I'm feeling better, in general. It turns out my Chilean friend at school was not involved in any strange cultural thing that I missed: she was just being incredibly rude and aggressive and selfish. She apologized today, and we hung out for a while and had a nice lunch. That was pretty awesome.

In the liquor store the other day, looking for something to replace the thoroughly terrible Tres Palos "cognac"--I'll grant it's made from grapes, but the resemblance ends there--it occurred to me that I should give pisco another try, being the national liquor. Like all cocktails in Chile, the pisco sours here are so brutally strong that I actually can't drink them, so I've avoided pisco. Plus I think I like the Peruvian style better, but don't tell anyone, I think I can get deported for that.

(When Anna was here in August, I ordered a gin & tonic at a restaurant.
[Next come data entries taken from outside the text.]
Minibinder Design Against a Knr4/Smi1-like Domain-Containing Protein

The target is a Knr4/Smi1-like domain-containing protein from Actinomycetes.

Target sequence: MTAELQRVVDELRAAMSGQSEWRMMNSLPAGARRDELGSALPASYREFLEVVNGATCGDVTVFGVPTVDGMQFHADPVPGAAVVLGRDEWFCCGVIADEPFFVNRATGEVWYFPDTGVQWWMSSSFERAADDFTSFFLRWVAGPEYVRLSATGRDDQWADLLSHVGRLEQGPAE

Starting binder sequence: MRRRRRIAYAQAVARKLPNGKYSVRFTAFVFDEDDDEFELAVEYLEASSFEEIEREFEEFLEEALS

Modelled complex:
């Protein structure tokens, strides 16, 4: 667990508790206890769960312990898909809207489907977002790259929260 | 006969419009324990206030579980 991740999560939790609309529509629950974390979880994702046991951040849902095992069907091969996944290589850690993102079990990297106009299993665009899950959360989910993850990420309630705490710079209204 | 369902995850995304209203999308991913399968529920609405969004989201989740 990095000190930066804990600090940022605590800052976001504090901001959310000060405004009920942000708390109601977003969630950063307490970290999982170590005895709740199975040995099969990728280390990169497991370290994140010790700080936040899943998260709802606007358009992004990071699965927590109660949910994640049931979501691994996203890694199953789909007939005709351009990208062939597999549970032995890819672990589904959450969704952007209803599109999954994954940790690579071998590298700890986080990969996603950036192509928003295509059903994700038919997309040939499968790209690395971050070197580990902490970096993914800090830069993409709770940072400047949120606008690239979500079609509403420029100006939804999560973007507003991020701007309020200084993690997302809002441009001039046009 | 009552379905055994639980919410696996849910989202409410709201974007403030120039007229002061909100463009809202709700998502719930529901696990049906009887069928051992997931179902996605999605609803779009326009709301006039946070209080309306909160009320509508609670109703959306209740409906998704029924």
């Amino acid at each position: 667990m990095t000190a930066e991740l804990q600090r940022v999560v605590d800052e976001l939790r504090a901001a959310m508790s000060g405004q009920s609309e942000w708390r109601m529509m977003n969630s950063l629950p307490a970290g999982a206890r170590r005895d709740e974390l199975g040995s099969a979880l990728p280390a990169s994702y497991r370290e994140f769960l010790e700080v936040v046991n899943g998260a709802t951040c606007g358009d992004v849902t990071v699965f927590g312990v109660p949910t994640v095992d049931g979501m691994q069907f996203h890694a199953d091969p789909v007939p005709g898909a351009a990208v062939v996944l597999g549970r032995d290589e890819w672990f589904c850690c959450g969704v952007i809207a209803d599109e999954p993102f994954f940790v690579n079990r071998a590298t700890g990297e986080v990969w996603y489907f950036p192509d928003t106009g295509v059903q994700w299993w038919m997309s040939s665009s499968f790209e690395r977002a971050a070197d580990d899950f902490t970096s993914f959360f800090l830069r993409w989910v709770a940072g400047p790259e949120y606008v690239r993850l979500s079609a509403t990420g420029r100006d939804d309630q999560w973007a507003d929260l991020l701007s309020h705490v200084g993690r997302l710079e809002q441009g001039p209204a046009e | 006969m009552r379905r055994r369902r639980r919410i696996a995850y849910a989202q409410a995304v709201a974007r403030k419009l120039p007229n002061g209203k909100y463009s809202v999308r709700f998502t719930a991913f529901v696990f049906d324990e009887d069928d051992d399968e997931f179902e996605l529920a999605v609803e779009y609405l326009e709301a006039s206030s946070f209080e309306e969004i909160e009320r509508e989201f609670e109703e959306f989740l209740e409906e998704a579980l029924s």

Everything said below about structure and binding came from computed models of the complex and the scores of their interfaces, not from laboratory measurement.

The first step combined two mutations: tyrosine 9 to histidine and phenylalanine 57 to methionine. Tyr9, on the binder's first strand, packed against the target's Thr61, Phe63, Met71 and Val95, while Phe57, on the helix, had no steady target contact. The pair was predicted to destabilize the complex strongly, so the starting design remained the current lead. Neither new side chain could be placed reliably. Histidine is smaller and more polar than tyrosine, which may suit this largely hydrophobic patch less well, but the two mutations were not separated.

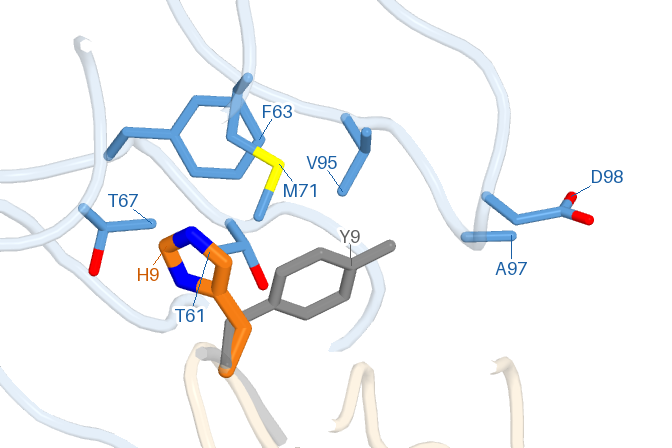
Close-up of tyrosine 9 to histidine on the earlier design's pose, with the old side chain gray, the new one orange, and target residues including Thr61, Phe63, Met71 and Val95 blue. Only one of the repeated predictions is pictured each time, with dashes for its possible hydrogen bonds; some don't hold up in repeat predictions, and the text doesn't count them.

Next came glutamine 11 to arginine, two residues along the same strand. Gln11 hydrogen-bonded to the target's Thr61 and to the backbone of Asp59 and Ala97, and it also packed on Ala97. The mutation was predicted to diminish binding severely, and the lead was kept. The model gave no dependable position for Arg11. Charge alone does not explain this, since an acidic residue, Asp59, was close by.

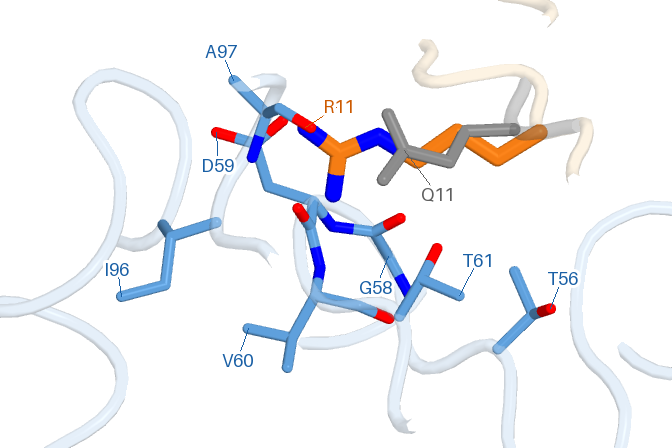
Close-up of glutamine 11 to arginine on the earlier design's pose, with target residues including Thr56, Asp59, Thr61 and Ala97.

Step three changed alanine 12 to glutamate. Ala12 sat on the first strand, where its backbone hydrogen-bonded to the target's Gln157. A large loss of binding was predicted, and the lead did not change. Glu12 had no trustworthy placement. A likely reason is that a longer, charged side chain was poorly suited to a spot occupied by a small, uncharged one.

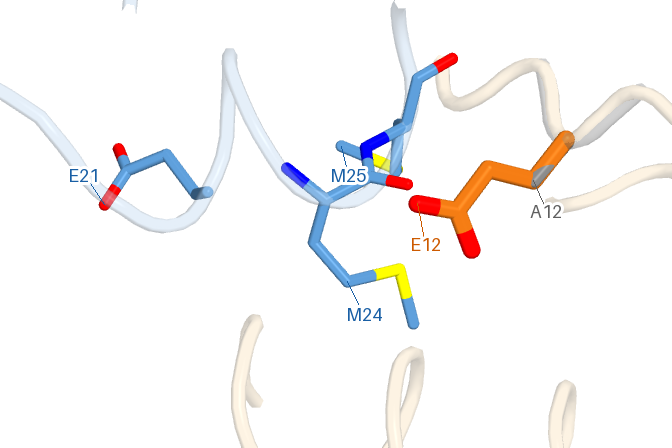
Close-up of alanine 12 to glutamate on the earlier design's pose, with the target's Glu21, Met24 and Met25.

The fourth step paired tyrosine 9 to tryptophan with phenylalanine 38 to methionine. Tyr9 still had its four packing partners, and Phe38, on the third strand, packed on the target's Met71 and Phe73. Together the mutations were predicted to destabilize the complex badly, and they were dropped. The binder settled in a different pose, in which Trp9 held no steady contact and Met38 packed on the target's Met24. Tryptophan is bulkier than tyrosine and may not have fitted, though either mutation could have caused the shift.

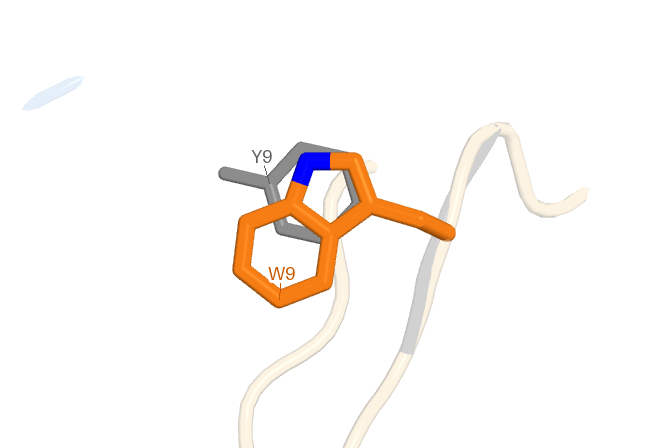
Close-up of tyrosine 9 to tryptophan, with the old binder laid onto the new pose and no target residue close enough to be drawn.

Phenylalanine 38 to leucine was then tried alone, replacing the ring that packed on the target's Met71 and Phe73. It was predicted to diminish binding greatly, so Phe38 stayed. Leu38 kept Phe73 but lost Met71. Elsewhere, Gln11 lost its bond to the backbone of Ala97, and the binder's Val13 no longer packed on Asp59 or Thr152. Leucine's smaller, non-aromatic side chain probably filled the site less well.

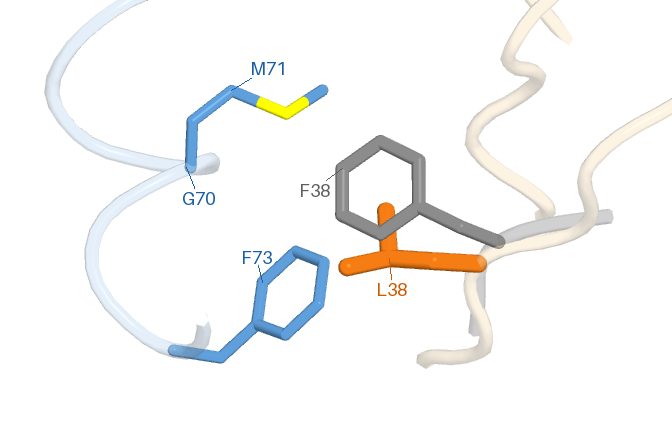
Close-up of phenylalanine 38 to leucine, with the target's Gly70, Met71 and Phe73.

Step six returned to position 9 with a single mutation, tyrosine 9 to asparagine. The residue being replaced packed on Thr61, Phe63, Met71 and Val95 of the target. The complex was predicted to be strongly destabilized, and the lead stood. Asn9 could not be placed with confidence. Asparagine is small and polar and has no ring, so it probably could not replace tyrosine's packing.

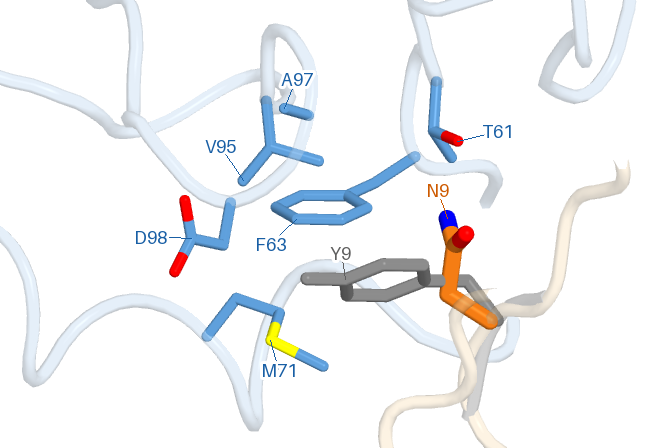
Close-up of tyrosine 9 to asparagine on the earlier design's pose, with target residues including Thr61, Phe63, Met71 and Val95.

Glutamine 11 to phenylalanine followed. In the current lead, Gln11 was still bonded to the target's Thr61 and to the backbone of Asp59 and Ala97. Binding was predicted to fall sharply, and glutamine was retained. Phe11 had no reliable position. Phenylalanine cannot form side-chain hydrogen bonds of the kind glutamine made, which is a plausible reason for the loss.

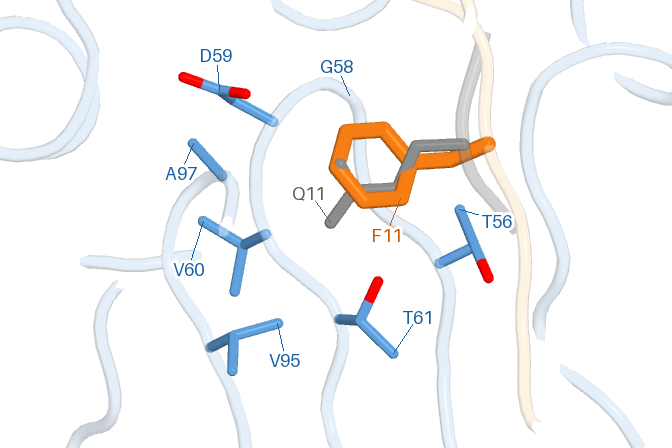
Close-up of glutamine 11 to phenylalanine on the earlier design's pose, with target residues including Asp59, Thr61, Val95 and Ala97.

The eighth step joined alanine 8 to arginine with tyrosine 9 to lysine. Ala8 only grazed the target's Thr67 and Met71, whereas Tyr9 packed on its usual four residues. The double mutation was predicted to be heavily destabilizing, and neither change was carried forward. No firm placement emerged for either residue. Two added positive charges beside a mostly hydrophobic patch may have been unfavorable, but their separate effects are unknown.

They brought me a bottle of tonic and a Collins glass about half-full of gin--easily 4-6oz. [for reference, a large single U.S. shot is maybe 2oz.]. I had them bring me another glass so I could decant some gin and make it drinkable.)

The little 150ml bottle of Capel Especial costs about US$1.80, it borders on being drinkable straight, and it's absolutely delightful when mixed with Coke. I think another two dollars gets me up into the high-end stuff.

Marcela has tonsillitis, so she was out yesterday and today, and will be gone for the coming week. Whenever she's sick I have this angsty thing where I feel like I should hold class, and then I imagine trying to get 21 Chilean kids to come do English while their 21 classmates get to spend 90 minutes in the classroom doing whatever they want, and while it's possible I could badger them into it, I'm not sure it's worth the strain. Eventually I decide it's not, and admit that I am also happy to have the time free, and we don't have class, and I read a book or whatever and feel guilty about how I'm balancing my own emotional needs with some level of commitment to teaching and helping these kids learn and whatever.

Today I decided to just stop having that conversation with myself, because it turns out the same way every time. I also realized that this is one of the times where the school does not treat me like a credentialed teacher--they often do, everyone calls me profesor and very generously acts like I know what I'm doing. When it comes down to it, though, no one holds the illusion that I have all the responsibilities or institutional impact of a contracted teacher, and that's great, because they shouldn't: my value lies in being apart from the system. Neither the school nor the students expect me to hold class when there's no official teacher there, so unless it's going to be an entire week with no substitute, I'm just gonna roll with it.